Waveless ships in the low speed limit: Results for multi-cornered hulls

TL;DR

This paper investigates the wave patterns of multi-cornered ships in the low-speed limit, deriving explicit formulas relating hull geometry to wave formation and confirming predictions through numerical simulations.

Contribution

It extends previous work by analyzing more complex hull geometries with multiple corners using exponential asymptotics and numerical methods.

Findings

Multi-cornered ships cannot be made waveless in the low-speed limit.

Derived explicit formulas linking hull geometry to wave patterns.

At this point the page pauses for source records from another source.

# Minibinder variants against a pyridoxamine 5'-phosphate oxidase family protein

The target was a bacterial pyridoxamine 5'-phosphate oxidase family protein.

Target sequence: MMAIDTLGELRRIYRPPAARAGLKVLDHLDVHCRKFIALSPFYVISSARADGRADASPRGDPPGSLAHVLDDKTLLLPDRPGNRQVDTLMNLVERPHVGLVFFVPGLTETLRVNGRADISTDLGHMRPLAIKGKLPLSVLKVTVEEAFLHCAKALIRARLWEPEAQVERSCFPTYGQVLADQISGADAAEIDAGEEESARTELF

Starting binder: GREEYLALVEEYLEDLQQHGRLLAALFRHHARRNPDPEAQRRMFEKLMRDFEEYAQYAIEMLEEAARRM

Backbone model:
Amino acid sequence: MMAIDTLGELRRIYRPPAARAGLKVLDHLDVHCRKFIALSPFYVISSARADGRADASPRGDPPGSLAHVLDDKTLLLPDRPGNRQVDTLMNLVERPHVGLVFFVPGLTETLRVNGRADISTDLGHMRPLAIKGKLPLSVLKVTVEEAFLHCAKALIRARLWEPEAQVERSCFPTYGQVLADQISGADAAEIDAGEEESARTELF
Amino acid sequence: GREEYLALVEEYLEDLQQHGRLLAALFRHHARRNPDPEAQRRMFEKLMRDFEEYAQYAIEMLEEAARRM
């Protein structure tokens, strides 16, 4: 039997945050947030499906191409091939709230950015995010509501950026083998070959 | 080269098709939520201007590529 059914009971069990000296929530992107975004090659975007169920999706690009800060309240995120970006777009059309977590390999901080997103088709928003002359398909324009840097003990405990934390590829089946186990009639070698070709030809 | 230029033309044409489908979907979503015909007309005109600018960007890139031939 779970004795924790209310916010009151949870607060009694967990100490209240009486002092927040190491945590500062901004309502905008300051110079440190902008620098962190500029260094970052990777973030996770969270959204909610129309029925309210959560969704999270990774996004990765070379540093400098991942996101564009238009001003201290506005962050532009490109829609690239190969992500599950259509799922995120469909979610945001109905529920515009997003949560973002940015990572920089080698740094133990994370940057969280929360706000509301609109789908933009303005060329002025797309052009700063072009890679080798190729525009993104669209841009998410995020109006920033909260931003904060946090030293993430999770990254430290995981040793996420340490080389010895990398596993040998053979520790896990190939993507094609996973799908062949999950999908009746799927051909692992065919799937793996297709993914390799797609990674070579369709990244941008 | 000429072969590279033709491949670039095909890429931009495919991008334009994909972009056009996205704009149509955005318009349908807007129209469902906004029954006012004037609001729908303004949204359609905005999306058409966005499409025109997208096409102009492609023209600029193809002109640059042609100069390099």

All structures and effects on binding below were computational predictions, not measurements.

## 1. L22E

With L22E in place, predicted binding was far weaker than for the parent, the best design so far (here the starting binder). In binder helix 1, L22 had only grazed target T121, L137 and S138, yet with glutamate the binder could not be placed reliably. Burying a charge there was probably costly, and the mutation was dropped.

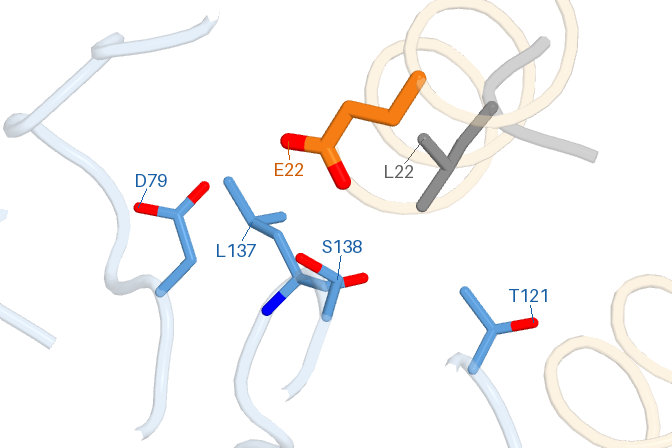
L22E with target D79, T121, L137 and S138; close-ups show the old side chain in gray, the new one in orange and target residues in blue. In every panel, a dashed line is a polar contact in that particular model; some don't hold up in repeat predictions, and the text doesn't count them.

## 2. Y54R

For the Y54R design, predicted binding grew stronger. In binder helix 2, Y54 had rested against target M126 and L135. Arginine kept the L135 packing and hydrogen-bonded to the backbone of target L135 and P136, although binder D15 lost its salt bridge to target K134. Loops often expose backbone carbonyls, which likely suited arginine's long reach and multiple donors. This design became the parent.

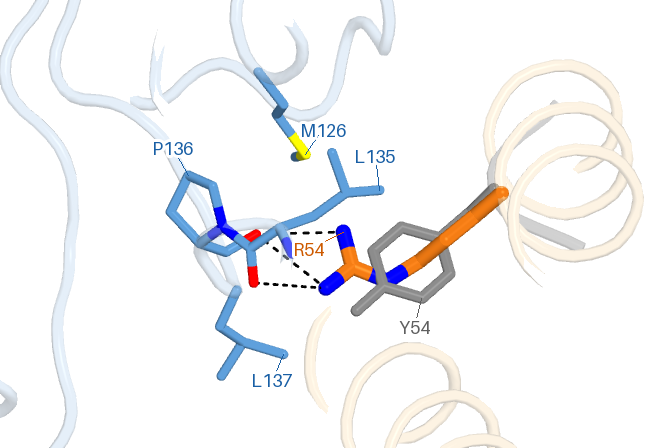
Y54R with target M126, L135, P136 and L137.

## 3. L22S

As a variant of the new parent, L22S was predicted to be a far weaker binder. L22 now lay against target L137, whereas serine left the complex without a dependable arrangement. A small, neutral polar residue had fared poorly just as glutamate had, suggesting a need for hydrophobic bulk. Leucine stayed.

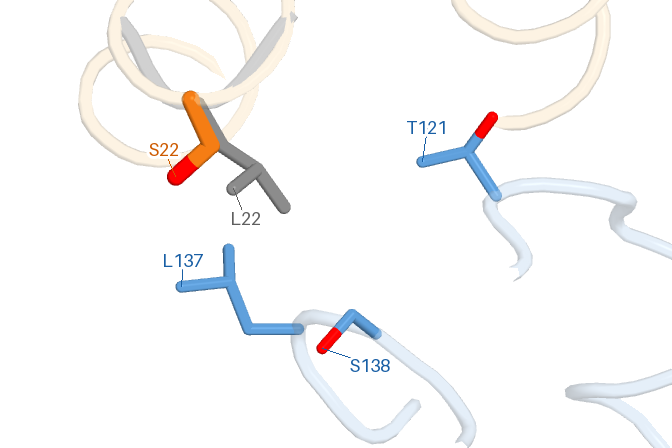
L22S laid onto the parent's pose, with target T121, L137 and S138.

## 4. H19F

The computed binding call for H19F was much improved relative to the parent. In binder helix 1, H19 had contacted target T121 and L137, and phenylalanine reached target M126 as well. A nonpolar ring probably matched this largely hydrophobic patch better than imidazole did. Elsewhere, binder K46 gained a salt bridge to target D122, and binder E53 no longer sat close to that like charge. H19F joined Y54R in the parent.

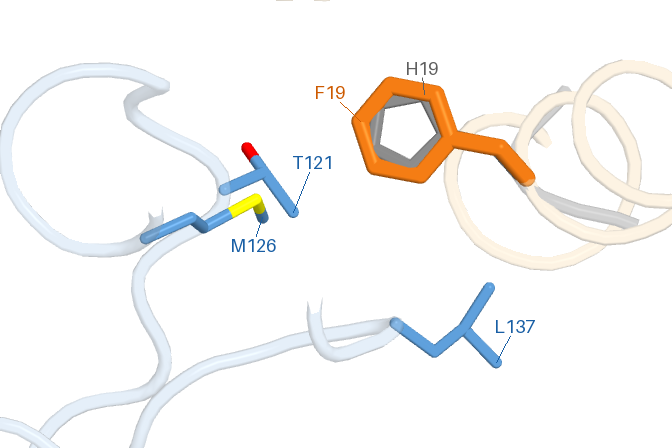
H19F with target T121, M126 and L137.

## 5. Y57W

Numerical results confirm analytical predictions.

Abstract

In the low-speed limit, a blunt ship modeled as two-dimensional semi-infinite body with a single corner can never be made waveless. This was the conclusion of the previous part of our work in Trinh et al. (2011), which focused on the Dagan & Tulin (1972) model of ship waves in the low speed limit. In this accompanying paper, we continue our investigations with the study of more general, piecewise-linear, or multi-cornered ships. The low-speed or low-Froude limit, coupled with techniques in exponential asymptotics allows us to derive explicit formulae relating the geometry of the hull to the form of the waves. Configurations with closely spaced corners present a non-trivial extension of the theory, and we present the general methodology for their study. Lastly, numerical computations of the nonlinear ship-wave problem are presented in order to confirm the analytical predictions.